Faceting is the vital capability that permits for user filtering of results, often filtered by category or field type. Filtering for ranges, such as between dates and dollar amounts, are other enterprise search features. Another key function of faceting is building a thesaurus of synonyms to allow users to use a single term to identify other terms with the same meaning.
Signal capture is the recording of the behavior data or “signals” of all, or specific users. Signals include user queries, clicks, adds, purchases, and other types of clicks when a user engages with a search result. This helps fine tune the algorithms so that the most relevant (as determined by clicks and time-on-page). Other signal captures include GPS, activity level, movement patterns, and other actions or events. Collectively, signals provide the basis for the predictive abilities of search engines.
Query pipelines are used with complex queries and complex data handling. This tool makes it possible for search engines to profile behavior. This is accomplished by breaking the search and returns into stages to allow the search engine the opportunity to modify the information.

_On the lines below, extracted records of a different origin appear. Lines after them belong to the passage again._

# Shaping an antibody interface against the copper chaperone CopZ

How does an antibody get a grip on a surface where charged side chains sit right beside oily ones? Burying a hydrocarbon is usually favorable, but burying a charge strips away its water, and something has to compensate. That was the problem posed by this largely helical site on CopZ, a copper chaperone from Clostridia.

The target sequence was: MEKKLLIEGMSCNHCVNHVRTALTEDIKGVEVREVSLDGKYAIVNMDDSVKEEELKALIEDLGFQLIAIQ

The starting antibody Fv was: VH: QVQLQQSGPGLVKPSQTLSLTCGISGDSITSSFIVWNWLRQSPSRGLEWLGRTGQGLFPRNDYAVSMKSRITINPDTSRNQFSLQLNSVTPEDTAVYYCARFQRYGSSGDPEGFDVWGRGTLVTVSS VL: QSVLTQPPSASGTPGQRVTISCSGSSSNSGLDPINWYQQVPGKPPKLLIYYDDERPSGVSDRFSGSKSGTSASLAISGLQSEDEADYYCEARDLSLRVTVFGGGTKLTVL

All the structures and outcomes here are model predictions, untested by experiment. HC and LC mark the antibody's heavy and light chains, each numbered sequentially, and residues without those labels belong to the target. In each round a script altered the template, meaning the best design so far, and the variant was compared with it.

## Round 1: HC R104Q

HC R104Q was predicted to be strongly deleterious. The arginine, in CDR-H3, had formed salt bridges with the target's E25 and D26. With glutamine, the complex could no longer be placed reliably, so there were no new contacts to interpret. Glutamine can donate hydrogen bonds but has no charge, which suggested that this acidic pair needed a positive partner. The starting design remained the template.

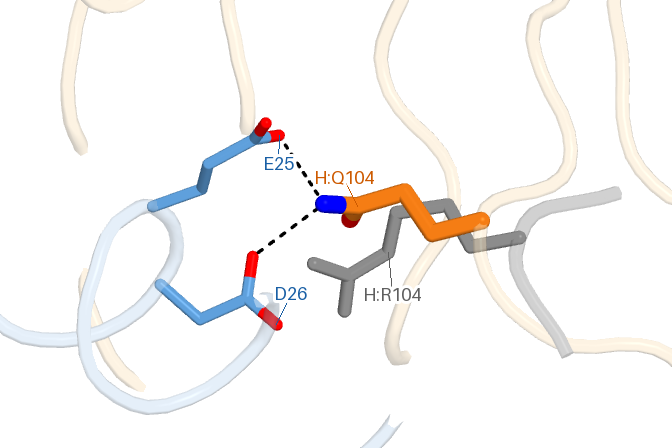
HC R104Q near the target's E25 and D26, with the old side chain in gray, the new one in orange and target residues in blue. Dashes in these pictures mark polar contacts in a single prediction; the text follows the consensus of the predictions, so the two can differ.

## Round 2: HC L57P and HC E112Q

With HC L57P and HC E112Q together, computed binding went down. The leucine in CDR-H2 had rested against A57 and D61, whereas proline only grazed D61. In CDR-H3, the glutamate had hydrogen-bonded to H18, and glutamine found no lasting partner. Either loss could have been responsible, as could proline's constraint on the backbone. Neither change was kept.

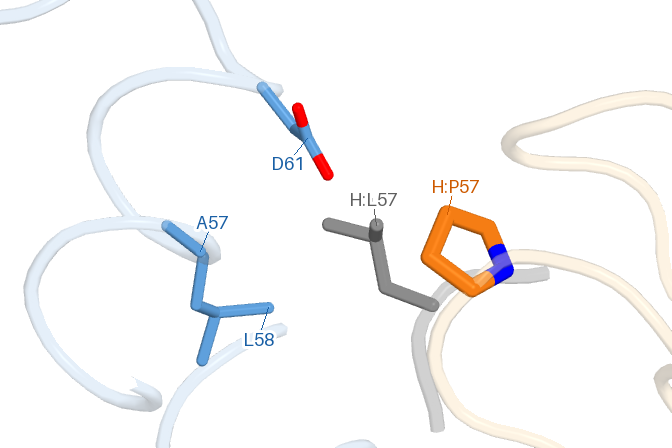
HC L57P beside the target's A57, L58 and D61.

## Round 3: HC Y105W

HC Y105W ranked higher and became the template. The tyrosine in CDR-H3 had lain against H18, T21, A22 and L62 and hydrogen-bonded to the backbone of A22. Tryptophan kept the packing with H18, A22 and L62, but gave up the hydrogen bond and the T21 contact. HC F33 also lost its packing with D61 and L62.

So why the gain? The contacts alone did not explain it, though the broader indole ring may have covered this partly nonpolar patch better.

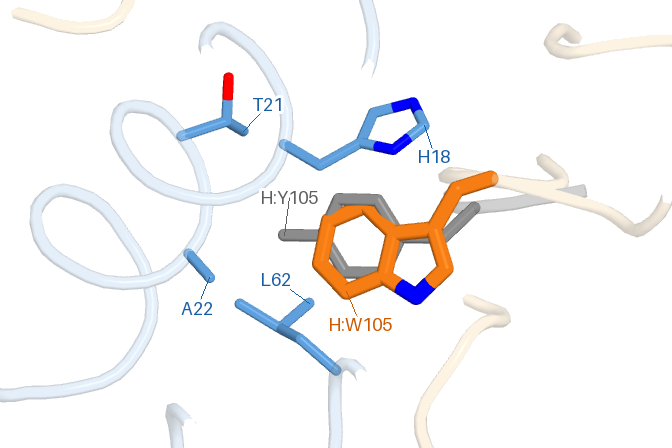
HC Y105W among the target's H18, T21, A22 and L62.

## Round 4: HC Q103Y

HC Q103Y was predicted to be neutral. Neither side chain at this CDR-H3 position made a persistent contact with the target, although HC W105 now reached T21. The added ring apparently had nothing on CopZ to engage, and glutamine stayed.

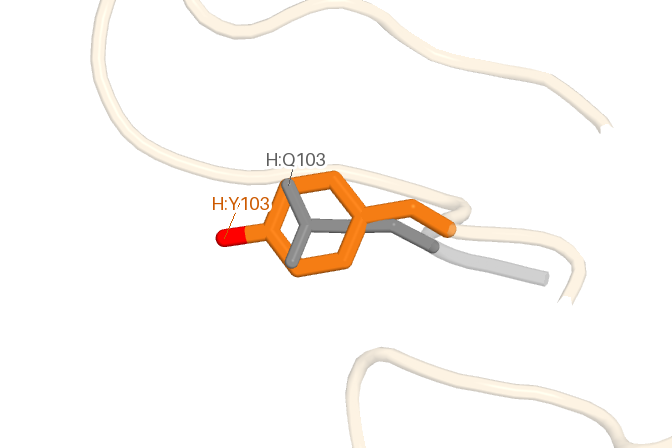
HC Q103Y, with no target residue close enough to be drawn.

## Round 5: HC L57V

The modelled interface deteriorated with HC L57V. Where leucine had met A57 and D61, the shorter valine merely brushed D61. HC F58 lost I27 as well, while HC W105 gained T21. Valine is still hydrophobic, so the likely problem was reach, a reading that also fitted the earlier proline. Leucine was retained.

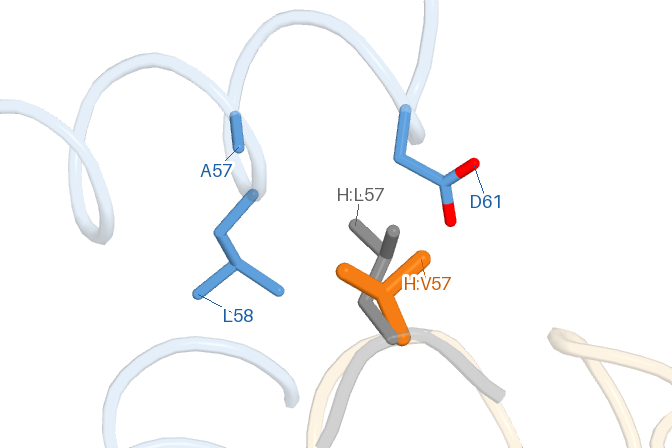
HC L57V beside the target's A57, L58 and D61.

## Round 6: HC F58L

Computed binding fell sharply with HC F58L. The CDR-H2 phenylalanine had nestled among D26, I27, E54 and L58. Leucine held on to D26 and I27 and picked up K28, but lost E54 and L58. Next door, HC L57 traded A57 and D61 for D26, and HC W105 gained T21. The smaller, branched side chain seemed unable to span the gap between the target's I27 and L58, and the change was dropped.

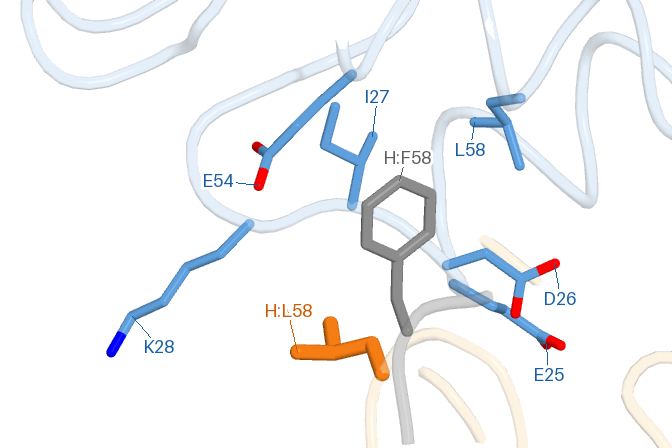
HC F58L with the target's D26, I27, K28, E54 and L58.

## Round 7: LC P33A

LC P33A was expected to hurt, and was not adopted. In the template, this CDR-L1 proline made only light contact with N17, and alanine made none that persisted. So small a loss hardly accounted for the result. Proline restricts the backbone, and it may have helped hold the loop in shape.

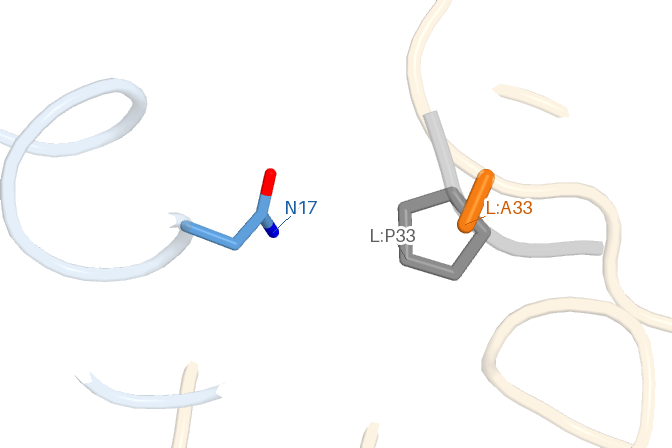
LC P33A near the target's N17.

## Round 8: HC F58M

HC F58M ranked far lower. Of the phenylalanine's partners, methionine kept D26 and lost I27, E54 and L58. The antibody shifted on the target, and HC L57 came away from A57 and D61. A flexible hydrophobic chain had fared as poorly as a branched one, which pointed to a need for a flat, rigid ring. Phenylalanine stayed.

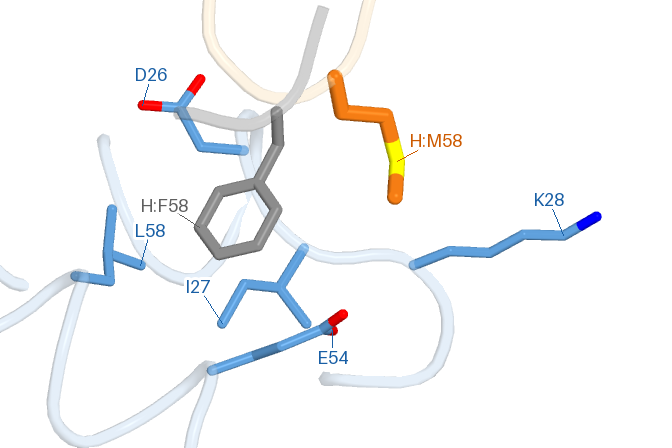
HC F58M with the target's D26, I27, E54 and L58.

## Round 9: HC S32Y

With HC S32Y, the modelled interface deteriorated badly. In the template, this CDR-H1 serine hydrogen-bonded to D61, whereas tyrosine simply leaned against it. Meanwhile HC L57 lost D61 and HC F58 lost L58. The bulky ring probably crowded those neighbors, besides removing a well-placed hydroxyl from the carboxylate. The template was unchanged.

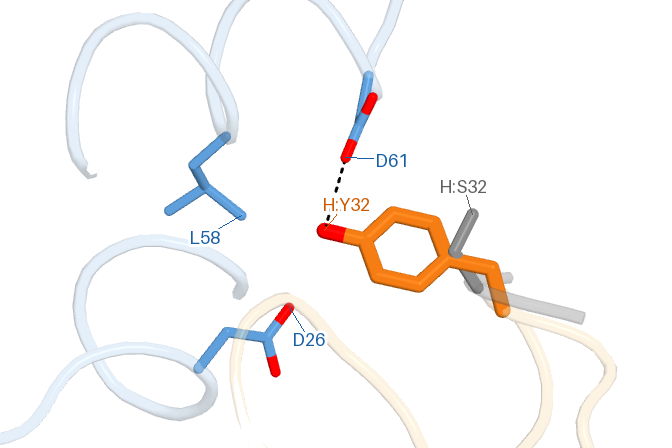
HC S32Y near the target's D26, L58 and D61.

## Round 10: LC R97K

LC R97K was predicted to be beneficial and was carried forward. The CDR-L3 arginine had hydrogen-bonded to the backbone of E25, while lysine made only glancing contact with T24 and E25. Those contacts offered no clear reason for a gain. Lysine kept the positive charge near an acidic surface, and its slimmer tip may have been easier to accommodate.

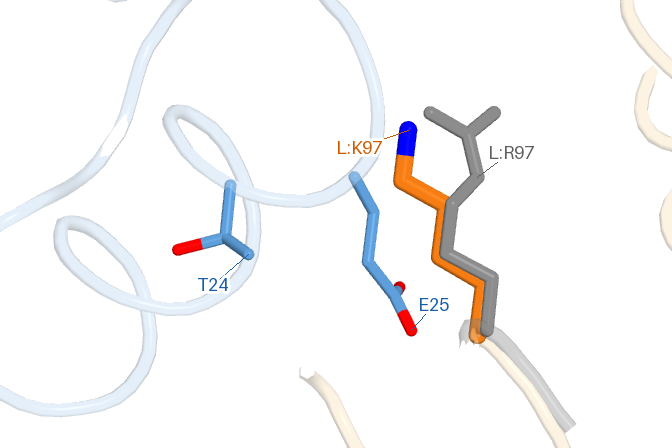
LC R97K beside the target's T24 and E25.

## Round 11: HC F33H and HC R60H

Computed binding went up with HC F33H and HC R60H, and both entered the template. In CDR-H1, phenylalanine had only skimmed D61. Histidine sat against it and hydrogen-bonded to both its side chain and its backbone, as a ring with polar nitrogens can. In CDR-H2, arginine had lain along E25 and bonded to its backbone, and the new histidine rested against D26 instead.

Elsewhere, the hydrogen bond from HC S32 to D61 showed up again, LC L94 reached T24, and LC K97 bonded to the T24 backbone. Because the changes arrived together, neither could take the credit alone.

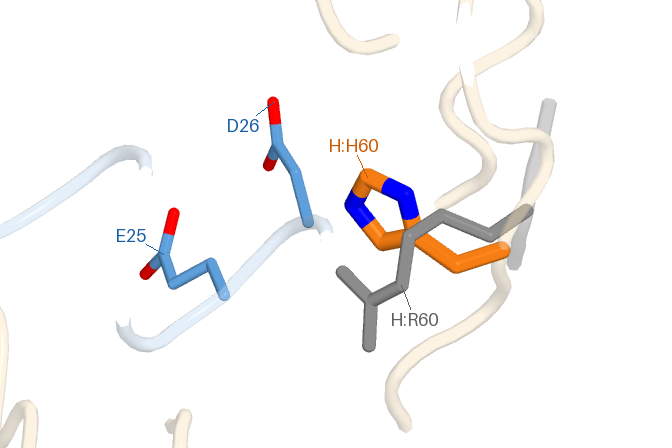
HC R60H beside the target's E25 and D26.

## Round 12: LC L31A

Scalability and capacity are likely at the top of any business looking to implement an enterprise search engine. The whole point is to increase efficiency by speeding the delivery of the most accurate data returns. That leads to business expansion. The data types come into play under this category, as certain data types are more difficult to search than others.
Media data is notoriously large, and as we settle into media streaming, the ability to add more storage to the data system is vital. Thus, the enterprise search engine must have the capability of accommodating exponential data expansion.
Artificial intelligence and recommendations are the new frontier in search engines. Since there are so many data types, not every search is amenable to using keywords or key phrases. AI looks at the clicks from keyword/key phrase queries and determines those are present on the clicked page. If not, a subroutine updates the algorithm allowing that result to climb higher on the results page. Sometimes, none of the results are relevant. When that happens, the search engine learns by looking at the way the keywords or key phrases were used.
As the AI becomes smarter, the results to queries have better quality. Since all search queries are focused through the same AI “brain,” everyone with access to that search engine benefits.
High availability systems offer the ability to modify traffic if something goes wrong with hardware locally, or when internal networks experience some type of interruption. More importantly, advanced enterprise search systems have multiple layers of redundancy built into them. If there is data loss on one data server, the system recognizes this and reroutes queries to the next nearest server.
Even better is the ability of the system to attempt to self-heal, as it alerts its human minders that there is an anomaly. This reduces downtime and is often invisible to the users. This type of AI also lends itself to disaster recovery by providing the ability of the system to recognize external events, such as a fire, a hack, an earthquake, etc. This enables the system to shut down or disconnect to protect data.
Security is a critical factor for any search solution. Various types of data require different levels of security protocol. Some protocols will limit access to certain information, and other protocols are designed to sense intrusions from outside sources.
Without a robust security system built into the AI, the system is at risk of unauthorized data retrieval. For that reason, the teams responsible for maintaining it must remain vigilant and keep the system updated. While the AI is capable of performing some of these tasks, team members must manually verify that it is done.